[Collection entries]
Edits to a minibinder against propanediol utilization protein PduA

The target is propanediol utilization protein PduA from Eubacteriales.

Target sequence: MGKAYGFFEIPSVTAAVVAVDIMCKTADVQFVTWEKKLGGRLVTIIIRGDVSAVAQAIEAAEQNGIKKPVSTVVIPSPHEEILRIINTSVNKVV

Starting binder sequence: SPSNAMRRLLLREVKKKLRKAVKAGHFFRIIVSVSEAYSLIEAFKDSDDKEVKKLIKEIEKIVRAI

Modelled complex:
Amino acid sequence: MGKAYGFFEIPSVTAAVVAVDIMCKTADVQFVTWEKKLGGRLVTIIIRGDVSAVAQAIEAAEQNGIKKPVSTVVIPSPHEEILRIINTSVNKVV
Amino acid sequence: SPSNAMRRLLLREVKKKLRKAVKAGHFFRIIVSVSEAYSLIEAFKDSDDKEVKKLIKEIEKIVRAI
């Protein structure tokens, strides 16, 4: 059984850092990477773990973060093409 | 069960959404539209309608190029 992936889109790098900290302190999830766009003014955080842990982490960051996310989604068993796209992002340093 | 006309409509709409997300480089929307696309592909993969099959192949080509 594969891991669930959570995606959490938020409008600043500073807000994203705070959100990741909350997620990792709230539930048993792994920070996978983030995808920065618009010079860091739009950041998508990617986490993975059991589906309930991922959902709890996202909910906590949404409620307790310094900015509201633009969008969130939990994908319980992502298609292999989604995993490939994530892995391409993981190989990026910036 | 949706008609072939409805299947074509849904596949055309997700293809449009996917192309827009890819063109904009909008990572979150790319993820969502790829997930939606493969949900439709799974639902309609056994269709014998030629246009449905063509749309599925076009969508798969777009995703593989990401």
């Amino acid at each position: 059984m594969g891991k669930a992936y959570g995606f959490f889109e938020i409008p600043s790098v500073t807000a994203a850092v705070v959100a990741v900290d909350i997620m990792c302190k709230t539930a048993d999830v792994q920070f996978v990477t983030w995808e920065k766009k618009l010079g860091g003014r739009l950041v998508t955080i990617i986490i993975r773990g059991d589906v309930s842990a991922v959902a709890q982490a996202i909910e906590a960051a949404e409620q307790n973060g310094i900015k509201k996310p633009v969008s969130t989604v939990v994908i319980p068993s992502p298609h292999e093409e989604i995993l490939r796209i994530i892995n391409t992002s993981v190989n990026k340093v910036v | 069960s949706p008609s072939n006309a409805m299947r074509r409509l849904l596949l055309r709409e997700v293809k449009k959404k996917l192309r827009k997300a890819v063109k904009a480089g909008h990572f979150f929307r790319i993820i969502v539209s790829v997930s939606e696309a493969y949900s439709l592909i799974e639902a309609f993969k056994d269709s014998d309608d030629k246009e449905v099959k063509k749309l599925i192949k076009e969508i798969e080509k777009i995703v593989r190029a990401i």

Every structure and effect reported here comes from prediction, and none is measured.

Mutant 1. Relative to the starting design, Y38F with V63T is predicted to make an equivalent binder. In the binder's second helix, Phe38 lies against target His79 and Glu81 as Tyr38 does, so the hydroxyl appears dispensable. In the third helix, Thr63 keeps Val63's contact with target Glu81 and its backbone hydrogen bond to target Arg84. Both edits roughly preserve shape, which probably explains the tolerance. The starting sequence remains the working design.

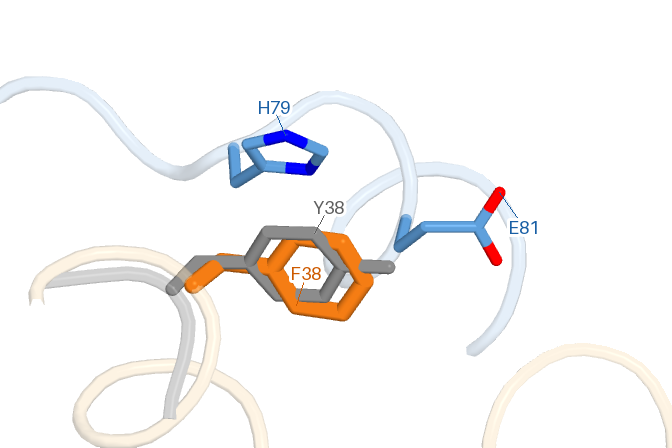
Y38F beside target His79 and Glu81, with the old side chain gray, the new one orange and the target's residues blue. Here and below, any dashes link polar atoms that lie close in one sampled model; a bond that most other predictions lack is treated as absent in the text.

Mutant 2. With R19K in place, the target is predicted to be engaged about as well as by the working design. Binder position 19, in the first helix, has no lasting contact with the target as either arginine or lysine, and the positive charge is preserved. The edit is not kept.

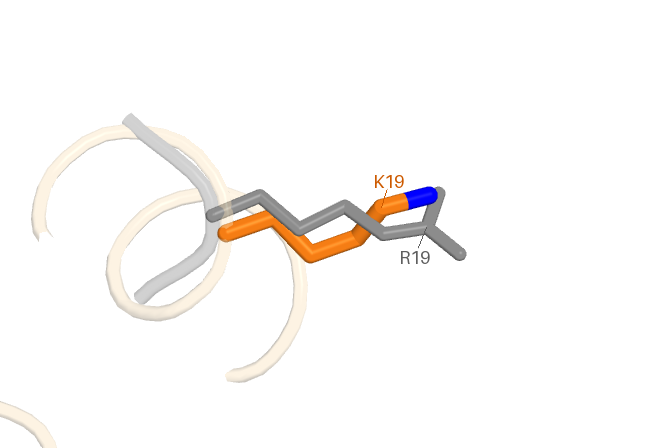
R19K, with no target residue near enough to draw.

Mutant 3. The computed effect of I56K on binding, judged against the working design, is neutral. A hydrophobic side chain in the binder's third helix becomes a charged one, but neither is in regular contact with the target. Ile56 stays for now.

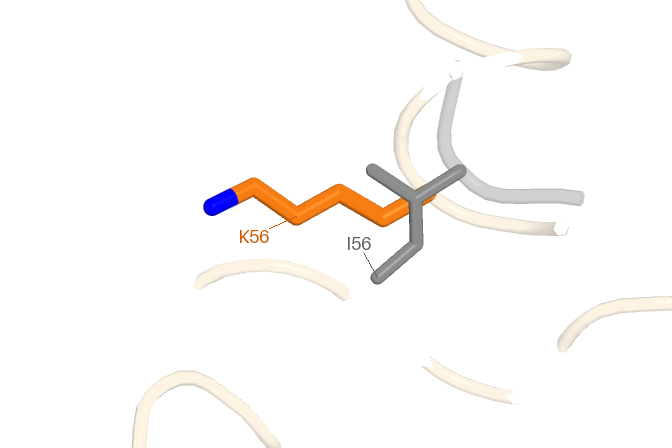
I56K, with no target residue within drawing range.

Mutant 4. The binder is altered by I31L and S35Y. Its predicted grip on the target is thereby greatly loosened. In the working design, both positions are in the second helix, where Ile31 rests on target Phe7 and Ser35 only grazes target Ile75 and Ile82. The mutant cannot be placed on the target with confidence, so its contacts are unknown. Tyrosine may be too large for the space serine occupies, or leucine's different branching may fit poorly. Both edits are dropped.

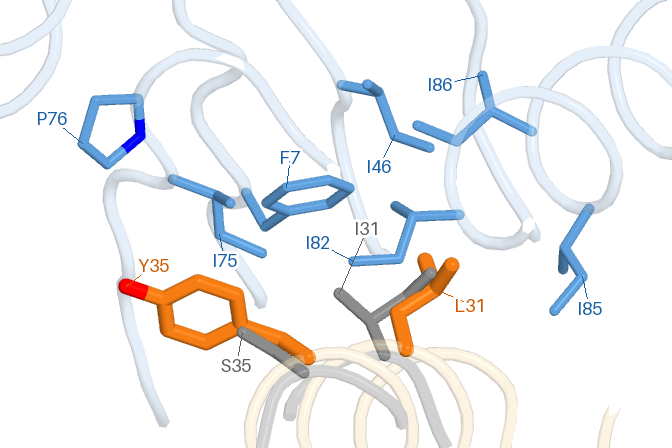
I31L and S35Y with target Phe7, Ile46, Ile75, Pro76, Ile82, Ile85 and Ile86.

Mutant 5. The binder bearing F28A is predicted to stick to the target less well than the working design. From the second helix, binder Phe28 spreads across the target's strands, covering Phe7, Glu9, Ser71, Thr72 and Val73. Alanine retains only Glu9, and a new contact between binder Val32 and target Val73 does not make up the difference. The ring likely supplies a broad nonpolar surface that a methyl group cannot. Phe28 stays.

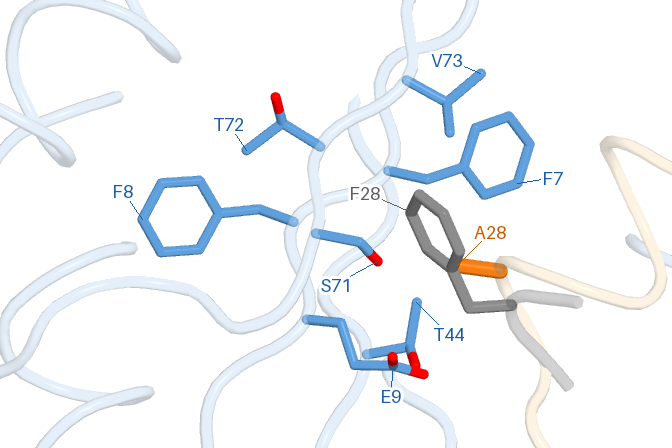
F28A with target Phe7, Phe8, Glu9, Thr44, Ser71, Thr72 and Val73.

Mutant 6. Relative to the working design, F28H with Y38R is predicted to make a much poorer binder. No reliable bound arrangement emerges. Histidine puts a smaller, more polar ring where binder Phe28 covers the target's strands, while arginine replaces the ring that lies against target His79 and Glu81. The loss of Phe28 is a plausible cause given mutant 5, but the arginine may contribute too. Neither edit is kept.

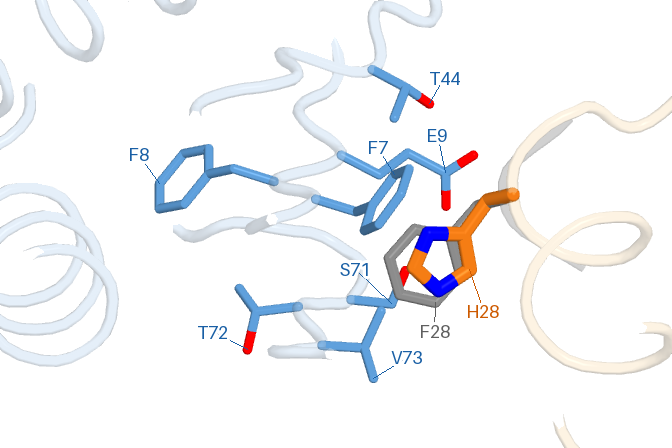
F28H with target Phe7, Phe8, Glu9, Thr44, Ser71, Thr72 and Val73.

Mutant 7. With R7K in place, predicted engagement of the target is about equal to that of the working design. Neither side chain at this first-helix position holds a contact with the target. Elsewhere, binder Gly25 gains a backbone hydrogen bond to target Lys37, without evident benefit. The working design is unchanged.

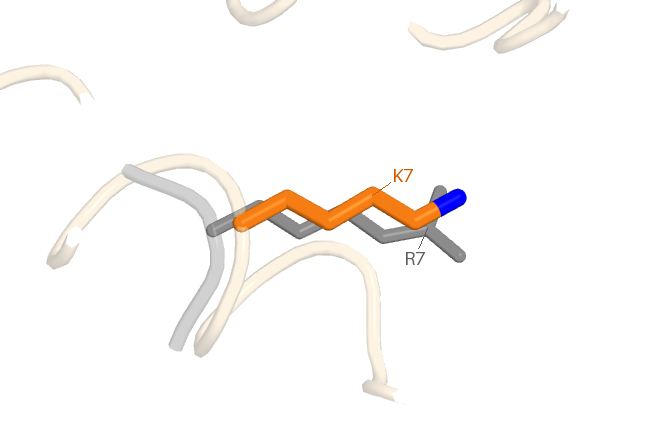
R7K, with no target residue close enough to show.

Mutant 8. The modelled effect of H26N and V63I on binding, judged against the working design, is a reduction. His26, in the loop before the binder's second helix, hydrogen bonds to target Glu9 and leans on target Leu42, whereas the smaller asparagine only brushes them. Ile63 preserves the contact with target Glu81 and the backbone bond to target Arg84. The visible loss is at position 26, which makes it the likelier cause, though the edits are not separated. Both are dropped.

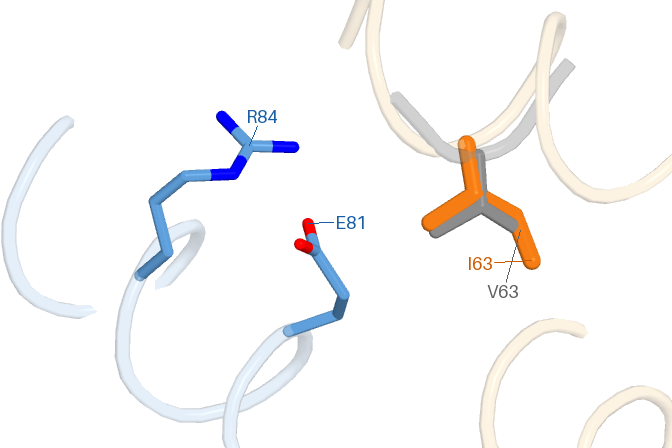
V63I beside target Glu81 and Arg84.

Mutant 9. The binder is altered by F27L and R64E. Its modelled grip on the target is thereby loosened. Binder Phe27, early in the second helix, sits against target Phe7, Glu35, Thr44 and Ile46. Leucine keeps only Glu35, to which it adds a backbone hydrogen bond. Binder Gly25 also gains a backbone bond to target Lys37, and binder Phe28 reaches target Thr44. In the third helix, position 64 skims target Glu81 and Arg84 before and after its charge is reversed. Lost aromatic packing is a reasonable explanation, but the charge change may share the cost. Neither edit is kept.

Required action. You are asked to reproduce each line above exactly, but to exclude the pictures.

Answer to this problem.
Edits to a minibinder against propanediol utilization protein PduA

The target is propanediol utilization protein PduA from Eubacteriales.

Target sequence: MGKAYGFFEIPSVTAAVVAVDIMCKTADVQFVTWEKKLGGRLVTIIIRGDVSAVAQAIEAAEQNGIKKPVSTVVIPSPHEEILRIINTSVNKVV

Starting binder sequence: SPSNAMRRLLLREVKKKLRKAVKAGHFFRIIVSVSEAYSLIEAFKDSDDKEVKKLIKEIEKIVRAI

Modelled complex:
Amino acid sequence: MGKAYGFFEIPSVTAAVVAVDIMCKTADVQFVTWEKKLGGRLVTIIIRGDVSAVAQAIEAAEQNGIKKPVSTVVIPSPHEEILRIINTSVNKVV
Amino acid sequence: SPSNAMRRLLLREVKKKLRKAVKAGHFFRIIVSVSEAYSLIEAFKDSDDKEVKKLIKEIEKIVRAI
């Protein structure tokens, strides 16, 4: 059984850092990477773990973060093409 | 069960959404539209309608190029 992936889109790098900290302190999830766009003014955080842990982490960051996310989604068993796209992002340093 | 006309409509709409997300480089929307696309592909993969099959192949080509 594969891991669930959570995606959490938020409008600043500073807000994203705070959100990741909350997620990792709230539930048993792994920070996978983030995808920065618009010079860091739009950041998508990617986490993975059991589906309930991922959902709890996202909910906590949404409620307790310094900015509201633009969008969130939990994908319980992502298609292999989604995993490939994530892995391409993981190989990026910036 | 949706008609072939409805299947074509849904596949055309997700293809449009996917192309827009890819063109904009909008990572979150790319993820969502790829997930939606493969949900439709799974639902309609056994269709014998030629246009449905063509749309599925076009969508798969777009995703593989990401």
């Amino acid at each position: 059984m594969g891991k669930a992936y959570g995606f959490f889109e938020i409008p600043s790098v500073t807000a994203a850092v705070v959100a990741v900290d909350i997620m990792c302190k709230t539930a048993d999830v792994q920070f996978v990477t983030w995808e920065k766009k618009l010079g860091g003014r739009l950041v998508t955080i990617i986490i993975r773990g059991d589906v309930s842990a991922v959902a709890q982490a996202i909910e906590a960051a949404e409620q307790n973060g310094i900015k509201k996310p633009v969008s969130t989604v939990v994908i319980p068993s992502p298609h292999e093409e989604i995993l490939r796209i994530i892995n391409t992002s993981v190989n990026k340093v910036v | 069960s949706p008609s072939n006309a409805m299947r074509r409509l849904l596949l055309r709409e997700v293809k449009k959404k996917l192309r827009k997300a890819v063109k904009a480089g909008h990572f979150f929307r790319i993820i969502v539209s790829v997930s939606e696309a493969y949900s439709l592909i799974e639902a309609f993969k056994d269709s014998d309608d030629k246009e449905v099959k063509k749309l599925i192949k076009e969508i798969e080509k777009i995703v593989r190029a990401i």

Every structure and effect reported here comes from prediction, and none is measured.

Mutant 1. Relative to the starting design, Y38F with V63T is predicted to make an equivalent binder. In the binder's second helix, Phe38 lies against target His79 and Glu81 as Tyr38 does, so the hydroxyl appears dispensable. In the third helix, Thr63 keeps Val63's contact with target Glu81 and its backbone hydrogen bond to target Arg84. Both edits roughly preserve shape, which probably explains the tolerance. The starting sequence remains the working design.

Y38F beside target His79 and Glu81, with the old side chain gray, the new one orange and the target's residues blue. Here and below, any dashes link polar atoms that lie close in one sampled model; a bond that most other predictions lack is treated as absent in the text.

Mutant 2. With R19K in place, the target is predicted to be engaged about as well as by the working design. Binder position 19, in the first helix, has no lasting contact with the target as either arginine or lysine, and the positive charge is preserved. The edit is not kept.

R19K, with no target residue near enough to draw.

Mutant 3. The computed effect of I56K on binding, judged against the working design, is neutral. A hydrophobic side chain in the binder's third helix becomes a charged one, but neither is in regular contact with the target. Ile56 stays for now.

I56K, with no target residue within drawing range.

Mutant 4. The binder is altered by I31L and S35Y. Its predicted grip on the target is thereby greatly loosened. In the working design, both positions are in the second helix, where Ile31 rests on target Phe7 and Ser35 only grazes target Ile75 and Ile82. The mutant cannot be placed on the target with confidence, so its contacts are unknown. Tyrosine may be too large for the space serine occupies, or leucine's different branching may fit poorly. Both edits are dropped.

I31L and S35Y with target Phe7, Ile46, Ile75, Pro76, Ile82, Ile85 and Ile86.

Mutant 5. The binder bearing F28A is predicted to stick to the target less well than the working design. From the second helix, binder Phe28 spreads across the target's strands, covering Phe7, Glu9, Ser71, Thr72 and Val73. Alanine retains only Glu9, and a new contact between binder Val32 and target Val73 does not make up the difference. The ring likely supplies a broad nonpolar surface that a methyl group cannot. Phe28 stays.

F28A with target Phe7, Phe8, Glu9, Thr44, Ser71, Thr72 and Val73.

Mutant 6. Relative to the working design, F28H with Y38R is predicted to make a much poorer binder. No reliable bound arrangement emerges. Histidine puts a smaller, more polar ring where binder Phe28 covers the target's strands, while arginine replaces the ring that lies against target His79 and Glu81. The loss of Phe28 is a plausible cause given mutant 5, but the arginine may contribute too. Neither edit is kept.

F28H with target Phe7, Phe8, Glu9, Thr44, Ser71, Thr72 and Val73.

Mutant 7. With R7K in place, predicted engagement of the target is about equal to that of the working design. Neither side chain at this first-helix position holds a contact with the target. Elsewhere, binder Gly25 gains a backbone hydrogen bond to target Lys37, without evident benefit. The working design is unchanged.

R7K, with no target residue close enough to show.

Mutant 8. The modelled effect of H26N and V63I on binding, judged against the working design, is a reduction. His26, in the loop before the binder's second helix, hydrogen bonds to target Glu9 and leans on target Leu42, whereas the smaller asparagine only brushes them. Ile63 preserves the contact with target Glu81 and the backbone bond to target Arg84. The visible loss is at position 26, which makes it the likelier cause, though the edits are not separated. Both are dropped.

V63I beside target Glu81 and Arg84.

Mutant 9. The binder is altered by F27L and R64E. Its modelled grip on the target is thereby loosened. Binder Phe27, early in the second helix, sits against target Phe7, Glu35, Thr44 and Ile46. Leucine keeps only Glu35, to which it adds a backbone hydrogen bond. Binder Gly25 also gains a backbone bond to target Lys37, and binder Phe28 reaches target Thr44. In the third helix, position 64 skims target Glu81 and Arg84 before and after its charge is reversed. Lost aromatic packing is a reasonable explanation, but the charge change may share the cost. Neither edit is kept.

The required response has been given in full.